Notably, our measure for “multigenerational households” is distinct from the IPUMS MULTGEN variable, which identifies multigenerational households at the household level, not the child level, meaning that if there are three generations in the household, the entire household (and all children in the household) are considered to be residing in a multigenerational household. Our approach allows us to distinguish children in multigenerational arrangements from others in the same household.

10

In the multivariate models we include number of children fixed effects, but results are the same if we control for number of children continuously or nonlinearly.

11

In robustness checks, we forecasted 2020 trends using autoregressive integrated moving average models (ARIMA), finding similar results.

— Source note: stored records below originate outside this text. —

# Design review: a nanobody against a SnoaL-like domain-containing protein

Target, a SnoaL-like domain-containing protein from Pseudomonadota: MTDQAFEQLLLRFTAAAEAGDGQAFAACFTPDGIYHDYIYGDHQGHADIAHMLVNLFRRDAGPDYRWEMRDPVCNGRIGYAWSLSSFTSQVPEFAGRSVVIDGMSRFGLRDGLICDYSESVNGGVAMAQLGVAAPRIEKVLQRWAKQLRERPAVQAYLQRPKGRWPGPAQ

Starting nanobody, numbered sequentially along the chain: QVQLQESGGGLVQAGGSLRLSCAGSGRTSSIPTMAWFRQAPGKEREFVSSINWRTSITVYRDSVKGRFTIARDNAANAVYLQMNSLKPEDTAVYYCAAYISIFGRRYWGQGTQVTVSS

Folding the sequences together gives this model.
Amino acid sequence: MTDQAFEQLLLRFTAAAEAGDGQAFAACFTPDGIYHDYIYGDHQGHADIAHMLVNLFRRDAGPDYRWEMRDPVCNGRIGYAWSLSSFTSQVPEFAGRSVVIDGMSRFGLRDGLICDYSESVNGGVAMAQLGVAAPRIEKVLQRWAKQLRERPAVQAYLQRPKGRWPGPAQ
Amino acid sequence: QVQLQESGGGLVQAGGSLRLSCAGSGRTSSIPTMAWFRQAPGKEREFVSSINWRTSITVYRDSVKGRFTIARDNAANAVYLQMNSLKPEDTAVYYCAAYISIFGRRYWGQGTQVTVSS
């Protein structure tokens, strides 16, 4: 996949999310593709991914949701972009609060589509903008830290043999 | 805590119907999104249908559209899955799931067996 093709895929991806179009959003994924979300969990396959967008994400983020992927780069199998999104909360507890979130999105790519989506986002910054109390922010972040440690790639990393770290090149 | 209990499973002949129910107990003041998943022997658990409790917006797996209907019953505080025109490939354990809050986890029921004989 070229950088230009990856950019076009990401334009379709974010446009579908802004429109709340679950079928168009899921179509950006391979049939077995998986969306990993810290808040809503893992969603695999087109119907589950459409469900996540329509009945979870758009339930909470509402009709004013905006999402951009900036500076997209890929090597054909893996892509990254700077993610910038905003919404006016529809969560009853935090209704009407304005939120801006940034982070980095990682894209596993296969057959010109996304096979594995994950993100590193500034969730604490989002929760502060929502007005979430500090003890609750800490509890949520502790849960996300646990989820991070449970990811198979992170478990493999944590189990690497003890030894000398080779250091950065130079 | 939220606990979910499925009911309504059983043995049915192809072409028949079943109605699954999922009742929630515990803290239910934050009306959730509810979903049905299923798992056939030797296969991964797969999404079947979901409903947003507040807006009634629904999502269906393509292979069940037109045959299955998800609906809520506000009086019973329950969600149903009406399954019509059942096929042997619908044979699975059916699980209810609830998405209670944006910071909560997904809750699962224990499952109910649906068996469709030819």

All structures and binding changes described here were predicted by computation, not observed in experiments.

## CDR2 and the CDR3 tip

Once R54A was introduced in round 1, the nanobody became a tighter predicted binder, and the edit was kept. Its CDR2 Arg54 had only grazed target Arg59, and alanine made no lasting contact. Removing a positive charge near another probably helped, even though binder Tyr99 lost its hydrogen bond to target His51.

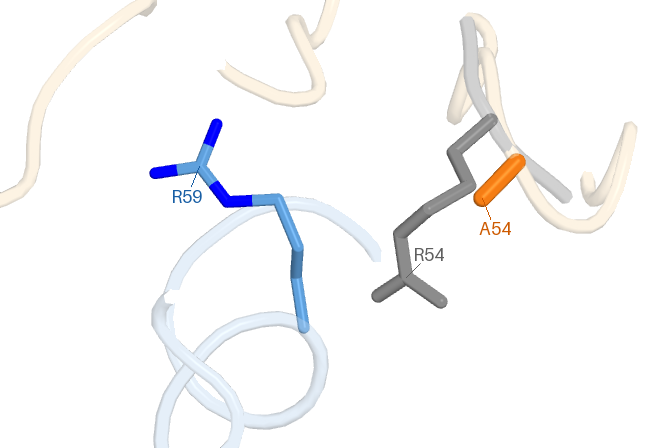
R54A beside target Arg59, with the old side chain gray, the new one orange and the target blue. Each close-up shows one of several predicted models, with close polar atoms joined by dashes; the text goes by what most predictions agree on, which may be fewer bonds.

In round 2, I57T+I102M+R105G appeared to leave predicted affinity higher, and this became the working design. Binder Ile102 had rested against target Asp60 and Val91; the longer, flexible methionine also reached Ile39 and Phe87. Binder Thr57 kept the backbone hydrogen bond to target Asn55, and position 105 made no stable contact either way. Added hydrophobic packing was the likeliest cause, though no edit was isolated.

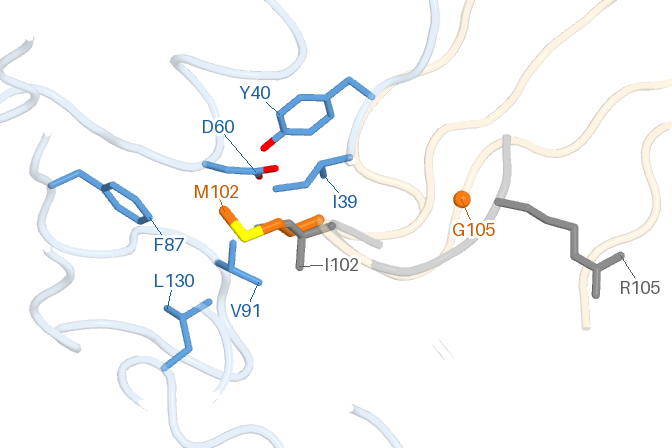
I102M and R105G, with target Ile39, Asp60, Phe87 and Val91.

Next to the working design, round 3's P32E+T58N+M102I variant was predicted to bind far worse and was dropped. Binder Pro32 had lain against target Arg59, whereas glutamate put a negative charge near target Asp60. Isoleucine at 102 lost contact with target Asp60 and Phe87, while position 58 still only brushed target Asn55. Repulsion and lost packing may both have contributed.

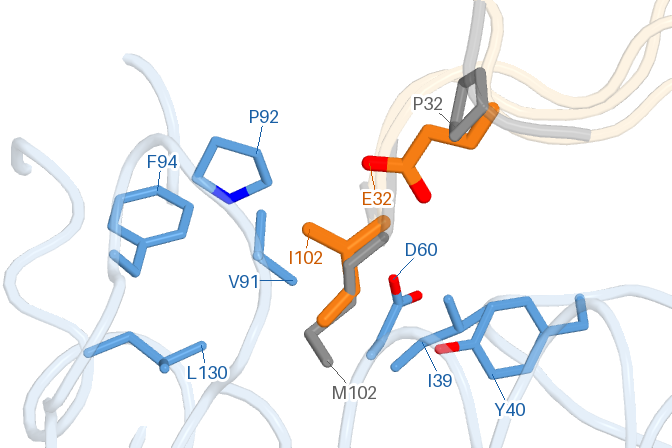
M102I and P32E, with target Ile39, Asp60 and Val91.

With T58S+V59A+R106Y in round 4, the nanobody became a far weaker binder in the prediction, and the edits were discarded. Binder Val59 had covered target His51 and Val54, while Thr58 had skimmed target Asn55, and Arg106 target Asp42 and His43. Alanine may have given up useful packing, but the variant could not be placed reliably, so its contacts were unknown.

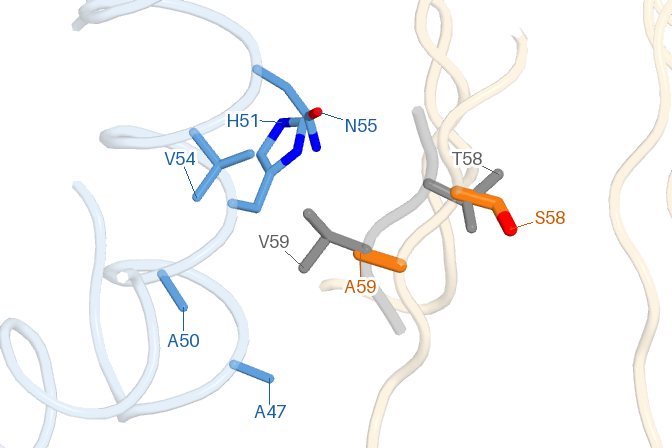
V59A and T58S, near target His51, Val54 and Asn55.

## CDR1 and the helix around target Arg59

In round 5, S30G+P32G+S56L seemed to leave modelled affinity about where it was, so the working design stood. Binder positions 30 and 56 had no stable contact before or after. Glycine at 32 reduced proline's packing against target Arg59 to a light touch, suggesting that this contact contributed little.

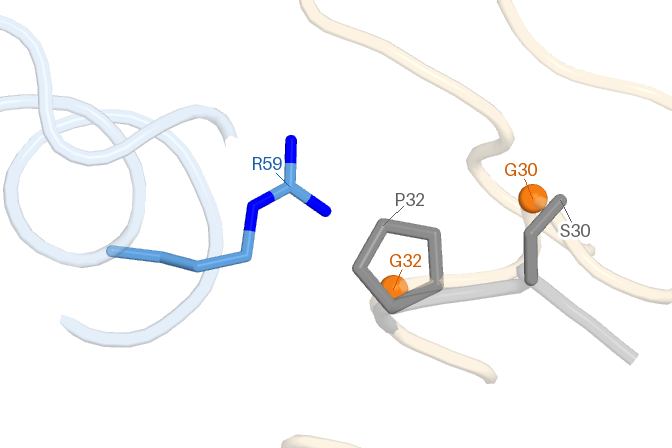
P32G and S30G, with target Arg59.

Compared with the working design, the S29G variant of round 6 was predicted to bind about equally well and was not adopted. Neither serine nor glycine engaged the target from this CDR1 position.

See online appendix Figure A1.

12

The ACS does not collect data on nonresident parents, grandparents, or extended kin. As a result, our estimates of the shares of doubled-up households do not account for kin mortality. Overall, kin mortality may have impacted the share of children in doubled-up arrangements in ways that are hard to predict. First, mortality of all grandparents and extended family members during 2020 contributes to reducing the availability of kin to partake in doubled-up arrangements (potentially decreasing the overall share of doubled-up households during COVID). Increases in mortality of parents could also reduce the share of children experiencing doubled-up arrangements if they no longer live with any living parents, though the share of children living with no parents present remained constant before and during 2020 (∼ 4%). Last, mortality of some but not all of the (grand)parents may have motivated surviving (grand)parents to double up.

13

In online appendix Figure A3, we reproduce Figure 1 using CPS monthly data aggregated to the annual level. The CPS results generally corroborate the findings in the ACS data. A notable exception, the “excess” doubling-up during COVID, is driven not by multigenerational households but by other extended households. An important limitation of the CPS data is that it does not identify grandparents who are in-laws of the household head, meaning that it likely misplaces a substantial share of multigenerational households as “other extended” households.

14

The April–June quarter was particularly affected by pandemic lockdowns that might have affected data quality, particularly among lower income households and Black and Hispanic ones. Thus, our estimates likely represent a lower bound of the effect of the pandemic on “excess” doubling-up.

15

Results by demographic characteristics obtained using annual estimates from the ACS are largely corroborated by within-year trends using CPS data (available upon request).

16

Results differentiating mothers who were unemployed and mothers who were out of the labor force suggest similar increases in exposure to multigenerational arrangements for both groups (see online appendix Figure A4).

17

This result is robust to alternative model specifications (i.e., logit vs. LPM) and specification of control variables (i.e., controlling for educational achievement and work status of both resident parents).